__WHAT THE EXERCISE ASKS__
Exactly reproduce the lines from the top of the entries below through the line containing "Starting minibinder, 65", with both ends included.

Records from a dataset
╭──
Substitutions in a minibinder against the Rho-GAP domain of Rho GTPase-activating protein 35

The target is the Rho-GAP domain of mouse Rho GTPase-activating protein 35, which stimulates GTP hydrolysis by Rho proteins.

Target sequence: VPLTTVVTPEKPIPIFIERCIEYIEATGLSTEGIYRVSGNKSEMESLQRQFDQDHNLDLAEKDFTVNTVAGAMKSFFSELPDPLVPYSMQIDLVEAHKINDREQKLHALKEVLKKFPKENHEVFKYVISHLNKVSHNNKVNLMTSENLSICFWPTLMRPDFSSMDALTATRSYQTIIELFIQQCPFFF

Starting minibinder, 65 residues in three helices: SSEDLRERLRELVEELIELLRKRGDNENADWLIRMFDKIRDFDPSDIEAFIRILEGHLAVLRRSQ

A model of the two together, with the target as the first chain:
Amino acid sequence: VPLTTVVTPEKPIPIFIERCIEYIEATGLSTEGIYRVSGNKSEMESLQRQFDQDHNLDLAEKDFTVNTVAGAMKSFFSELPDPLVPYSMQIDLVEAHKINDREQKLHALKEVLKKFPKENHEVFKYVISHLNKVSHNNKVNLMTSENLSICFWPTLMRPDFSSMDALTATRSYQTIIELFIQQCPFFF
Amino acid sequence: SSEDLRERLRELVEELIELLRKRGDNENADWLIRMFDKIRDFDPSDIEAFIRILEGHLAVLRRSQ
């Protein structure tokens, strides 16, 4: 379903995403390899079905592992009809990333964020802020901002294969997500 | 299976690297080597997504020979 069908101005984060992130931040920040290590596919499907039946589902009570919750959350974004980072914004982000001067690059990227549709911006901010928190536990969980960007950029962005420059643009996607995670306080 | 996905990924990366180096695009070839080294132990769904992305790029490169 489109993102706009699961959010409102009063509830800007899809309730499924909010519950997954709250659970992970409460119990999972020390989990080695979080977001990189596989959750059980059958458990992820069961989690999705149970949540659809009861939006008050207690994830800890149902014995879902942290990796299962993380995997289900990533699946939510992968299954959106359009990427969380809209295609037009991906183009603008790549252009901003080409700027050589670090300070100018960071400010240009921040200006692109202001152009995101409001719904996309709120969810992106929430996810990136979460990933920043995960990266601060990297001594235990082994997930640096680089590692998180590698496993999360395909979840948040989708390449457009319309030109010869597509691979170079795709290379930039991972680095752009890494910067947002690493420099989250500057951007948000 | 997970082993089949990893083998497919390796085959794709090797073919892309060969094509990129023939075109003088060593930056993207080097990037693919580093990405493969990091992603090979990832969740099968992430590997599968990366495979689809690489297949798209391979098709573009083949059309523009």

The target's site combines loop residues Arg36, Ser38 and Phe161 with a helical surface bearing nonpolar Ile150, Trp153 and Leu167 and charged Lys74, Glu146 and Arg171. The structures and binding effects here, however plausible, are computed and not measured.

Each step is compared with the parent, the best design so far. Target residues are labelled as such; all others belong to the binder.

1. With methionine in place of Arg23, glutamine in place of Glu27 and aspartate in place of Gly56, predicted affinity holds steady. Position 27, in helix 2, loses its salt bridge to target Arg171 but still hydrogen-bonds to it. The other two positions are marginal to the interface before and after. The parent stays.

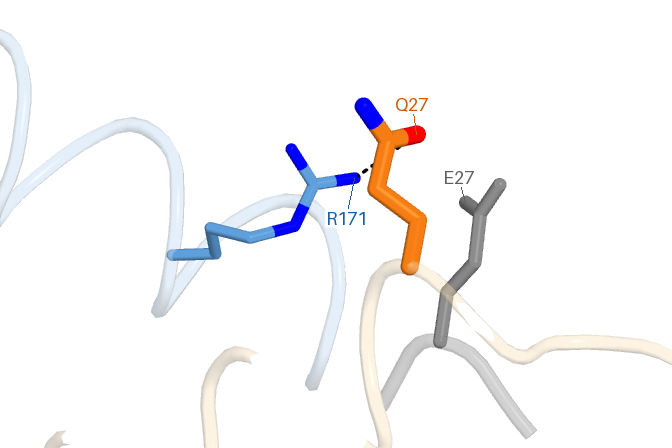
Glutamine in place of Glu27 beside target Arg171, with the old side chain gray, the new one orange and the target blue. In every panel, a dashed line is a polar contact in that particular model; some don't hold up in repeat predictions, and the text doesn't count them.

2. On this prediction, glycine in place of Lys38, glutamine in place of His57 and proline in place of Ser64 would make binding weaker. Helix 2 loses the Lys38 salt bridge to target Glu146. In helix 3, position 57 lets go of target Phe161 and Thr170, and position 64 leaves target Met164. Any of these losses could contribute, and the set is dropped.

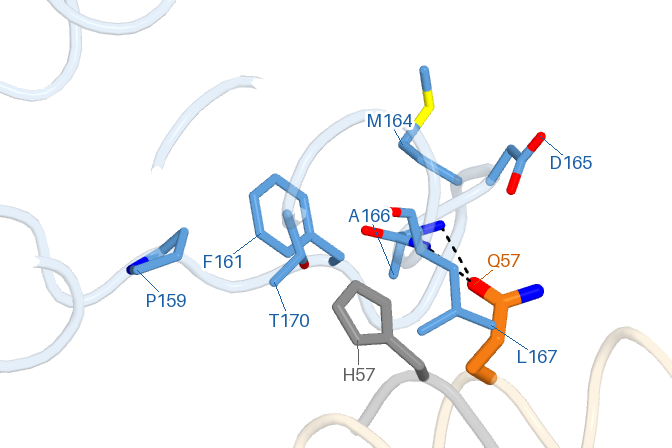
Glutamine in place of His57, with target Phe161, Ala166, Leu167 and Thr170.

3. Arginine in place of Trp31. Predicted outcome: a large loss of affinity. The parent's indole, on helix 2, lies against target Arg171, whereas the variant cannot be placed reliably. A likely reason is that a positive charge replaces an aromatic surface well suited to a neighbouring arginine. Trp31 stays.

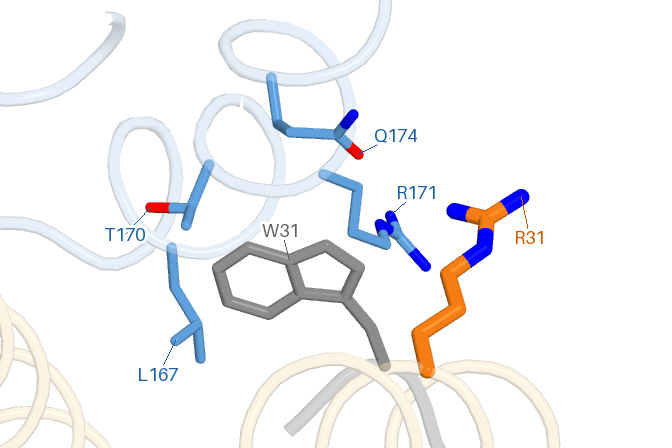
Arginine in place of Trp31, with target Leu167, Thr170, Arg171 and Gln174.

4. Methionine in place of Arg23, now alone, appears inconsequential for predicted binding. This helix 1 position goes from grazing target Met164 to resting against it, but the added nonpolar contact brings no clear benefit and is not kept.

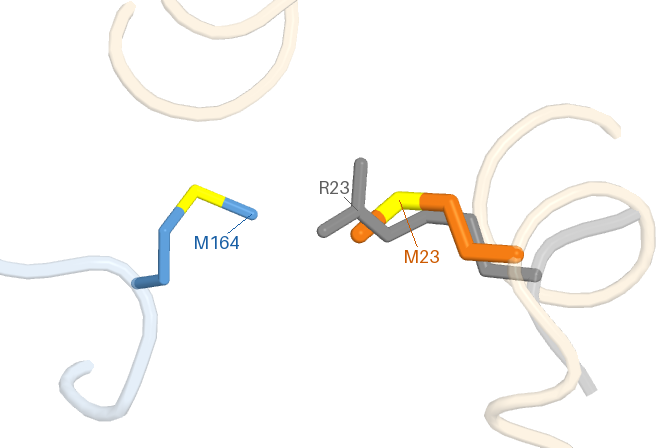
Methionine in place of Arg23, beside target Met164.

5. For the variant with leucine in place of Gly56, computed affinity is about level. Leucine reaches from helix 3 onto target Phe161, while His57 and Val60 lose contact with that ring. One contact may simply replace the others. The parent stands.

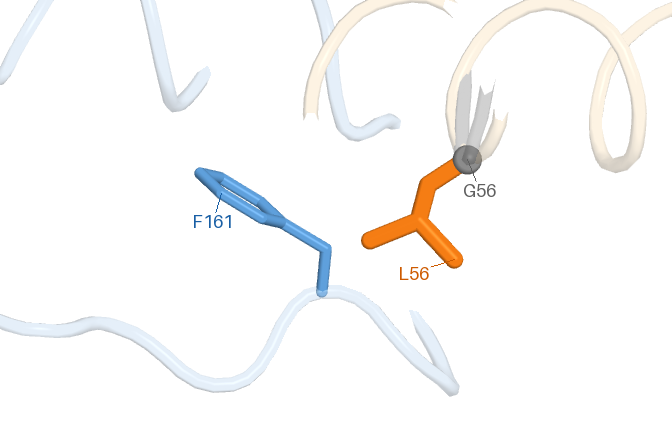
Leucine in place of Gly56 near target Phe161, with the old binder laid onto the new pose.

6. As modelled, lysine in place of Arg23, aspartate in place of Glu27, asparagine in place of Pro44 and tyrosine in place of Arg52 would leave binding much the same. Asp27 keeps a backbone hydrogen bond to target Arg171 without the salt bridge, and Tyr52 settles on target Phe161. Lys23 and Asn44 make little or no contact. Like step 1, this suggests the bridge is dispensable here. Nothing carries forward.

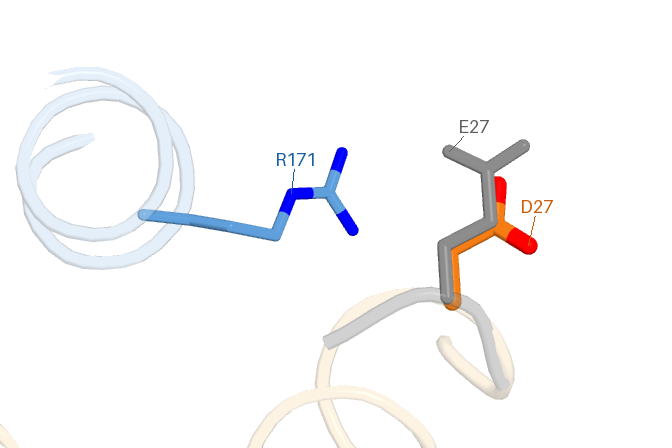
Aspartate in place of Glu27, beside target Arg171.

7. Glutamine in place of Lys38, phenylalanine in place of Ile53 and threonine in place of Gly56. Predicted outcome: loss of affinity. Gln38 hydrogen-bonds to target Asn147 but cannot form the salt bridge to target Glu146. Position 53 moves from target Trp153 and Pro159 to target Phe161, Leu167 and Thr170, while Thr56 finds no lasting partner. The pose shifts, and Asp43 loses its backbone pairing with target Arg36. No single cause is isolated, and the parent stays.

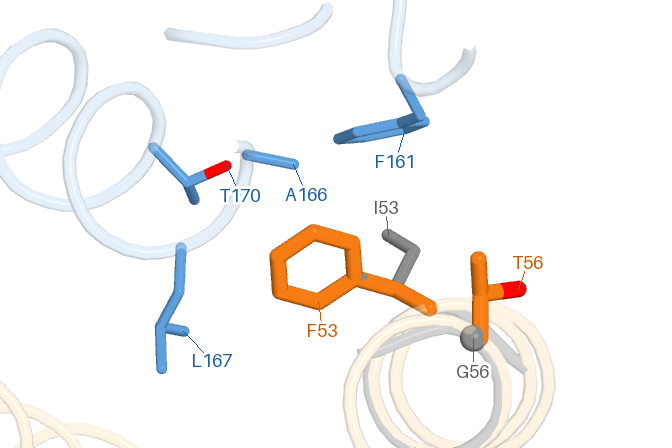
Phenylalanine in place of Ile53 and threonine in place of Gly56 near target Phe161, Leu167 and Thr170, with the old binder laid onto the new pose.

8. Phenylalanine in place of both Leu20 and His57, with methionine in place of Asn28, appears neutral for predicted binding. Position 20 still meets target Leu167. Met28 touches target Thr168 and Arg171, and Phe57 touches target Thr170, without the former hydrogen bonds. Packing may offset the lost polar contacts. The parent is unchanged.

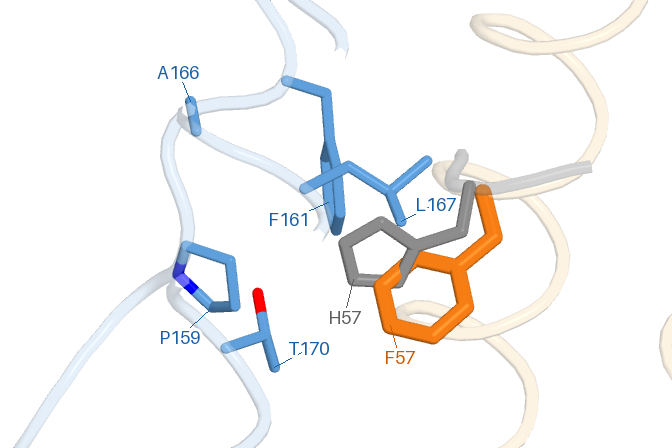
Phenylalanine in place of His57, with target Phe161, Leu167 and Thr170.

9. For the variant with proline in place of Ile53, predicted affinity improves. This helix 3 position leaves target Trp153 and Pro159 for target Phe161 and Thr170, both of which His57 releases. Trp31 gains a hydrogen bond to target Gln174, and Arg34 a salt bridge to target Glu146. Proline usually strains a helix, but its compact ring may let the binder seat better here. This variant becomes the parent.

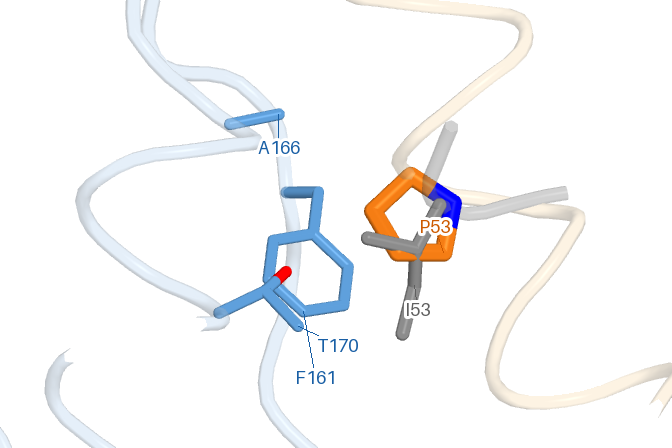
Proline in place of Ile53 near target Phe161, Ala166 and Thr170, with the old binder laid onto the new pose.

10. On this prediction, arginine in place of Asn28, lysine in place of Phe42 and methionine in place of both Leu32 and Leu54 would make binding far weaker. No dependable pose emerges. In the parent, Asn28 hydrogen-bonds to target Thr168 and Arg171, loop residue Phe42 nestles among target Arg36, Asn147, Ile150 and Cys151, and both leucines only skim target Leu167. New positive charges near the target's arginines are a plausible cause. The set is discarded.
╰──
__FINISHED EXERCISE__
Substitutions in a minibinder against the Rho-GAP domain of Rho GTPase-activating protein 35

The target is the Rho-GAP domain of mouse Rho GTPase-activating protein 35, which stimulates GTP hydrolysis by Rho proteins.

Target sequence: VPLTTVVTPEKPIPIFIERCIEYIEATGLSTEGIYRVSGNKSEMESLQRQFDQDHNLDLAEKDFTVNTVAGAMKSFFSELPDPLVPYSMQIDLVEAHKINDREQKLHALKEVLKKFPKENHEVFKYVISHLNKVSHNNKVNLMTSENLSICFWPTLMRPDFSSMDALTATRSYQTIIELFIQQCPFFF

Starting minibinder, 65 residues in three helices: SSEDLRERLRELVEELIELLRKRGDNENADWLIRMFDKIRDFDPSDIEAFIRILEGHLAVLRRSQ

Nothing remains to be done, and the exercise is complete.